HARI 1 >TEROR PERTAMA<

"Du du du du"

Lagi - lagi aku menyanyi tak jelas lagu apa. Masa bodoh, yang penting aku tak terlalu kedinginan selama bersentuhan dengan air.

Selesai merapikan peralatan masak, aku mengambil apel dari keranjang buah. Bekal pemberian dari ibu.

"Kruk"

"Krees krees"

Kumakan apel itu sambil berlalu. Sambil bermain ponsel, aku berjalan ke ruang depan. Semua barangku ada di sana.

"Pet"

Lampu tiba - tiba mati.

"Duk"

"AAAAAAAA"

"BRUUK"

"Aduuuh"

Karena Gelap, aku tidak bisa memperhatikan apa yang ada di bawahku. Dan aku terjatuh, karena tersandung sesuatu. Tapi apa ?

"Byar"

Tiba - tiba lampu menyala.

"Aduuuh, apa sih ini?" Gerutuku.

Kepalaku pusing terbentur lantai.

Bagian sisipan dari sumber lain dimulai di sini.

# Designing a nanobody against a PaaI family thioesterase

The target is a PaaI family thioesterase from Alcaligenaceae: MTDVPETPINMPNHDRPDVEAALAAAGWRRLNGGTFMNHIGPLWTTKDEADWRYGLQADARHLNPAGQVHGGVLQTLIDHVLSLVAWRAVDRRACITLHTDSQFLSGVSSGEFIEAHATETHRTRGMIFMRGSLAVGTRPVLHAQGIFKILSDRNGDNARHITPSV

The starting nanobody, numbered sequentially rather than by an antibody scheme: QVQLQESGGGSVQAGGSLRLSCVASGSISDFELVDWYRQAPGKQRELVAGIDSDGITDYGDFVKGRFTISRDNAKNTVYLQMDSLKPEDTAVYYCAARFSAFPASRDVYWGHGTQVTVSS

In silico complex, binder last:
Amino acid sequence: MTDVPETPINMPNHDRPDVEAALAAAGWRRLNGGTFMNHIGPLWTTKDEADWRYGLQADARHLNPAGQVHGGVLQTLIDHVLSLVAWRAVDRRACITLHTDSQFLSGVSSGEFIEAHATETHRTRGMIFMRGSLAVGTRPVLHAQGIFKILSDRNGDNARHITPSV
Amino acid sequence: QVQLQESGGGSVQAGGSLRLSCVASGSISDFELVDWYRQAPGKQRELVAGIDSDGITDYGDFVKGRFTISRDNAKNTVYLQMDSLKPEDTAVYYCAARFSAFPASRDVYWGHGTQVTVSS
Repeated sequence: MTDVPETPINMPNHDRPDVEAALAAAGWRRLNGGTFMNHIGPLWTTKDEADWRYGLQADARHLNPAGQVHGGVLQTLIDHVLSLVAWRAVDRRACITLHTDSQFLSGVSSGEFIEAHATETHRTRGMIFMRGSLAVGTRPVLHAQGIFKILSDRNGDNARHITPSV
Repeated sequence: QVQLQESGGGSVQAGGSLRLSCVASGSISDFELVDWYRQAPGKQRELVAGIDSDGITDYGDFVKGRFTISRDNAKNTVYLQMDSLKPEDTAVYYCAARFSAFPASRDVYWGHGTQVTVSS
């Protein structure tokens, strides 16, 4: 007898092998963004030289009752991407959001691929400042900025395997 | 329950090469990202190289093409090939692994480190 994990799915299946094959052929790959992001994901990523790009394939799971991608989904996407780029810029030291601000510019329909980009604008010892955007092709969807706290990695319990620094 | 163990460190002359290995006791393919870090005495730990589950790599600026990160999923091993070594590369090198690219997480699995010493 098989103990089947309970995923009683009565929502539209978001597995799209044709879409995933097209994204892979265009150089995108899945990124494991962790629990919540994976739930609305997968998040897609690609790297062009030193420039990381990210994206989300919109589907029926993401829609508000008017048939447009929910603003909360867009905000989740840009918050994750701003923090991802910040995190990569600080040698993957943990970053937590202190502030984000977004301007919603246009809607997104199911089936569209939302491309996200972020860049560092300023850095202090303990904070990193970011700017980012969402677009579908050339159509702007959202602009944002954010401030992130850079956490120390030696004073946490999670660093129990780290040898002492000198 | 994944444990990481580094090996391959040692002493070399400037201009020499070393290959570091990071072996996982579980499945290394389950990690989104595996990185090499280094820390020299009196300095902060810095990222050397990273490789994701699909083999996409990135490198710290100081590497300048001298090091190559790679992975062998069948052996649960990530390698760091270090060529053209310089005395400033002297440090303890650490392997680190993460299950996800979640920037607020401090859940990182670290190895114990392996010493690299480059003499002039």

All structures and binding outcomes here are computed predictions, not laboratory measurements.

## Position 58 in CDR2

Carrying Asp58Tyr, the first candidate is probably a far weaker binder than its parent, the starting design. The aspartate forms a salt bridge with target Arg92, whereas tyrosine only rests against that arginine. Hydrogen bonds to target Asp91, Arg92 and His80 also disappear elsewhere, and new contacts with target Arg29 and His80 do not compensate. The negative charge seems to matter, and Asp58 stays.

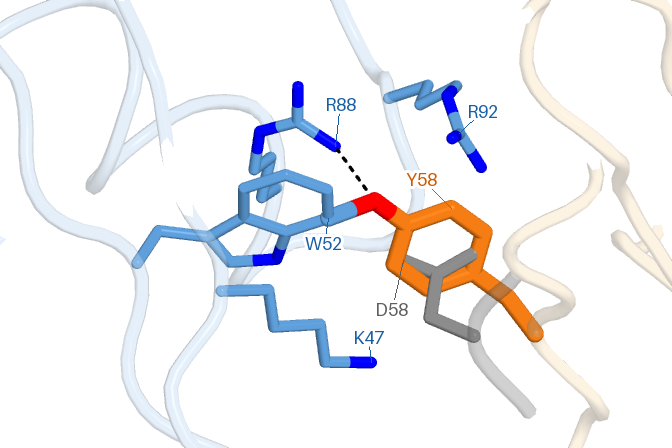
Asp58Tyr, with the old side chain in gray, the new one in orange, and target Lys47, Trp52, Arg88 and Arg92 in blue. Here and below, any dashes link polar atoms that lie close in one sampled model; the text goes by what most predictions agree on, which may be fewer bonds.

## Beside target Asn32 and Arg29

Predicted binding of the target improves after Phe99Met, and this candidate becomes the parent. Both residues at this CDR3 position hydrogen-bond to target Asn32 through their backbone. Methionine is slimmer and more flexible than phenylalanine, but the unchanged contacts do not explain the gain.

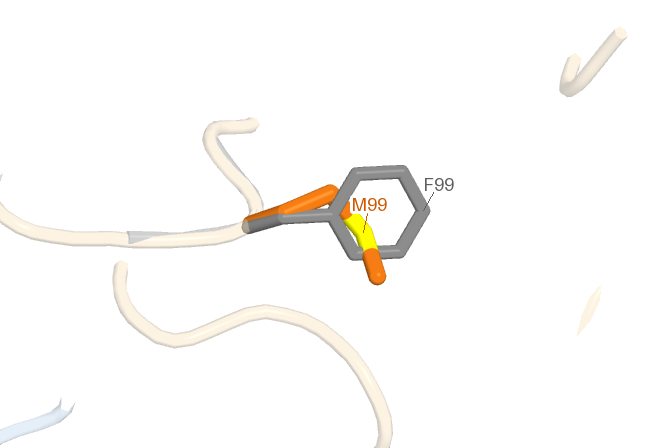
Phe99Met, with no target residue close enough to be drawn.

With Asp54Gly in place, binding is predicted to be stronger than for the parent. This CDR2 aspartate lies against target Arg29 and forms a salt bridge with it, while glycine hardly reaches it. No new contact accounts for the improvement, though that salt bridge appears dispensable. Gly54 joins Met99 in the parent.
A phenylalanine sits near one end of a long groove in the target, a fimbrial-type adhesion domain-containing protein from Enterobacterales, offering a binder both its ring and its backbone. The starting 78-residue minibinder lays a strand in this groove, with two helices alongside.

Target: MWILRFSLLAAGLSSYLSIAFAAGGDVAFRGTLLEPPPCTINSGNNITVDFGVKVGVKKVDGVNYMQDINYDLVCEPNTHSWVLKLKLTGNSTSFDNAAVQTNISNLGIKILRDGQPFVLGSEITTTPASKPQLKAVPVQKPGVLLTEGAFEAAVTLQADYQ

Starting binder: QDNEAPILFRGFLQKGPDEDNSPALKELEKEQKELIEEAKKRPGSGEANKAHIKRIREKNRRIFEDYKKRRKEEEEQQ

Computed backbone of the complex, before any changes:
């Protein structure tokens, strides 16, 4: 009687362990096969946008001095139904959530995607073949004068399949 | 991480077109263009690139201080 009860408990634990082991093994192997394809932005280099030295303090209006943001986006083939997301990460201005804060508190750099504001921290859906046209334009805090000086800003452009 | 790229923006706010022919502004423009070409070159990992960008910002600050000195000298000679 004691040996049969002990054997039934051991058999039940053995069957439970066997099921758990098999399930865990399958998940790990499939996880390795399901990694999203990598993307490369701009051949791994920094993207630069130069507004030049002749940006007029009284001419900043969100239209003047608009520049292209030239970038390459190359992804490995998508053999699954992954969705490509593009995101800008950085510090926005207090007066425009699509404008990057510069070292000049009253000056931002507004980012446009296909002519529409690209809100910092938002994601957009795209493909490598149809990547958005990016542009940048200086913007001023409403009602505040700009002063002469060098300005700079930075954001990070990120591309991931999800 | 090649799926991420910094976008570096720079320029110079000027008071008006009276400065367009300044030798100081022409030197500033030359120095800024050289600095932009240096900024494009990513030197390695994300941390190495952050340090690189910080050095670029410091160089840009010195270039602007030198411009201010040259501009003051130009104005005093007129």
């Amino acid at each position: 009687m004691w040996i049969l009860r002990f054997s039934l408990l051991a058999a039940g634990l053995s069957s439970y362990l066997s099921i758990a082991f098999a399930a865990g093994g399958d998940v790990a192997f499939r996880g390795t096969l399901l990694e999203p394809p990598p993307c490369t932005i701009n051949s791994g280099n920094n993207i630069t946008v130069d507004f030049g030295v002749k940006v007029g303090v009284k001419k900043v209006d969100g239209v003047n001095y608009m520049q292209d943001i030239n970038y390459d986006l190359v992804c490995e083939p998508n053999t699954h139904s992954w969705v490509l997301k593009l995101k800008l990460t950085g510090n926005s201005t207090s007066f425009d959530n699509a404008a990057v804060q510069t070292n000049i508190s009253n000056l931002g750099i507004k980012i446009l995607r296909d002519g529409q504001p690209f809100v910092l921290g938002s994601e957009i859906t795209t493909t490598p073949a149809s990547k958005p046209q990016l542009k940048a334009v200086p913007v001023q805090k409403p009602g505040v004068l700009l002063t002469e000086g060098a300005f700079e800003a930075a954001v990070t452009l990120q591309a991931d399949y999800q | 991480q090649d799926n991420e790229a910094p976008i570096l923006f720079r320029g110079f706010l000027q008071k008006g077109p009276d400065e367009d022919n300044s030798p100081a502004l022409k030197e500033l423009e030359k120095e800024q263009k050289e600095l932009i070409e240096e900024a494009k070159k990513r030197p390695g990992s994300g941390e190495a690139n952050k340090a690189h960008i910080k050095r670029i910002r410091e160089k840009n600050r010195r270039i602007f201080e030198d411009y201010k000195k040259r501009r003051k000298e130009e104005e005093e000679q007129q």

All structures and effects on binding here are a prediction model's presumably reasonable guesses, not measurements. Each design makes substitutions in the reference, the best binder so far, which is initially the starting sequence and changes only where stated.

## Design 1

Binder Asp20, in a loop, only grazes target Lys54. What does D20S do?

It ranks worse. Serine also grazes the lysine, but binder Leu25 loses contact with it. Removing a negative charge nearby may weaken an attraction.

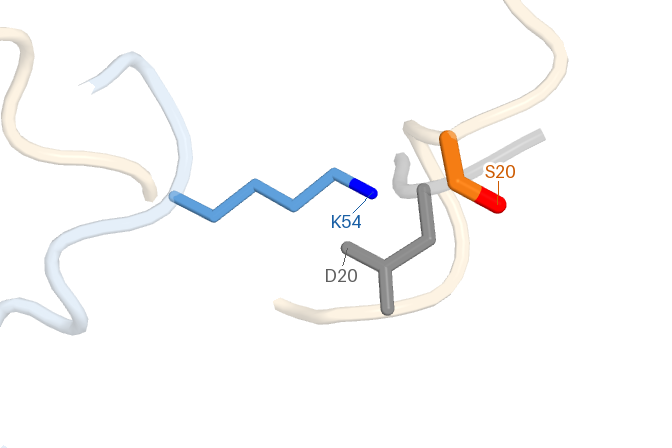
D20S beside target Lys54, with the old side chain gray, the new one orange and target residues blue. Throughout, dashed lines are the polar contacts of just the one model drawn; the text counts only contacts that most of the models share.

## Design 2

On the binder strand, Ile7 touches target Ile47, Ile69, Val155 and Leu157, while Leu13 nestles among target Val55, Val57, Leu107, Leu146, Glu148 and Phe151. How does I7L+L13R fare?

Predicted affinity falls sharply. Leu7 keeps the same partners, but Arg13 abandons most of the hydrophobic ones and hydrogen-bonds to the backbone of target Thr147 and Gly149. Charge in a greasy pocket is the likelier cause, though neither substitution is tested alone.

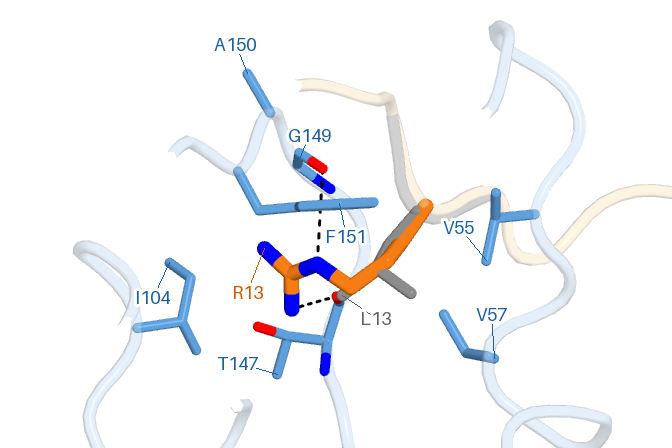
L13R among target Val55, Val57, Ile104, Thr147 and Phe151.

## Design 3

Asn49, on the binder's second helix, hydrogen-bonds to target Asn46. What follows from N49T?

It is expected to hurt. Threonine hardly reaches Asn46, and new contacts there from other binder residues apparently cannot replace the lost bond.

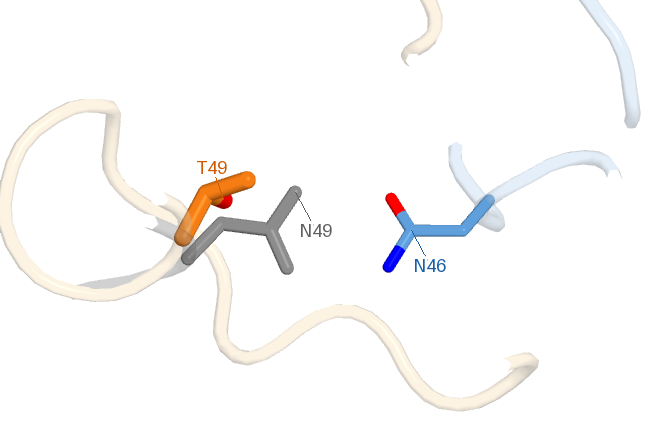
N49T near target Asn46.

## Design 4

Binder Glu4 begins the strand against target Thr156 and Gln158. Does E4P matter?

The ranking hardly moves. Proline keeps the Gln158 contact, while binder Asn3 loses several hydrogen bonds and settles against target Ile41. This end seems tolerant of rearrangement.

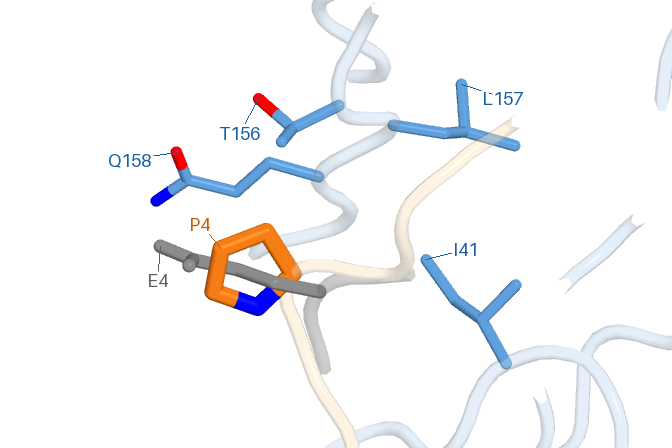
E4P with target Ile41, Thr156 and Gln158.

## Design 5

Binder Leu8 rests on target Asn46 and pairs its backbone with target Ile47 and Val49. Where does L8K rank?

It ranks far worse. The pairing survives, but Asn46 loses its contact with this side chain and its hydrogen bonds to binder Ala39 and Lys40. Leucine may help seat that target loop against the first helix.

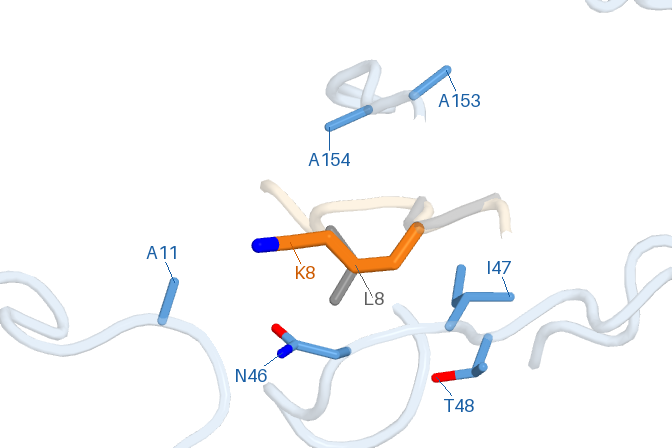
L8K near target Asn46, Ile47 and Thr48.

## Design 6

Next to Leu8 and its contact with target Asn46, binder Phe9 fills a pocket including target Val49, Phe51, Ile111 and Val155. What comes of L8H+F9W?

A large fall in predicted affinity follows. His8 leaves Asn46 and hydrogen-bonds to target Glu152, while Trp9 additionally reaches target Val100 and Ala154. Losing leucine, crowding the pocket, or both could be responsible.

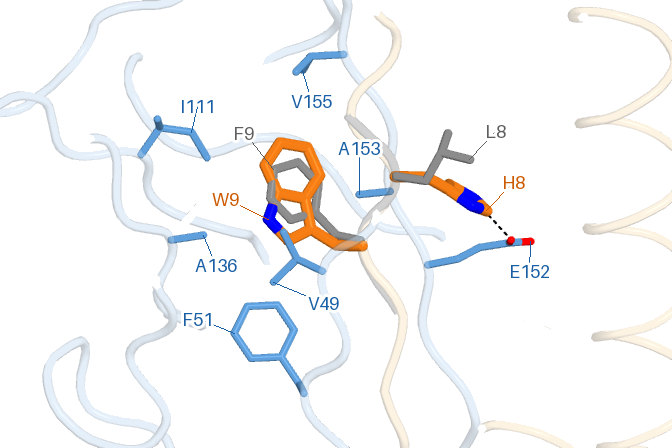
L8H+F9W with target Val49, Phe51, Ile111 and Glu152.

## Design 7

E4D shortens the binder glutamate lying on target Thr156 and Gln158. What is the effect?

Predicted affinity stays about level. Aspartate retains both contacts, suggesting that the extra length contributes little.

Walau tidak keras, tapi tetap benjol.

"WAAAAA.... MAYAAAAAAATTT"

Tunggang langgang aku berusaha lari, setelah melihat apa yang menghalangi langkahku tadi.

"BRAAAKK... BRUUKKK"

Aku melompat ke depan, di balik tembok depan. Menyembunyikan sosokku dari sesuatu yang menakutkan tadi.

"Hffffttt, hhfffttt"

Matanya, bisa keluar begitu? Mukanya, kenapa ancur begitu? Kulit kepalanya, kenapa ngelupas begitu?

"Allohu la illaha ila huwal - khayyul - qoyyum..."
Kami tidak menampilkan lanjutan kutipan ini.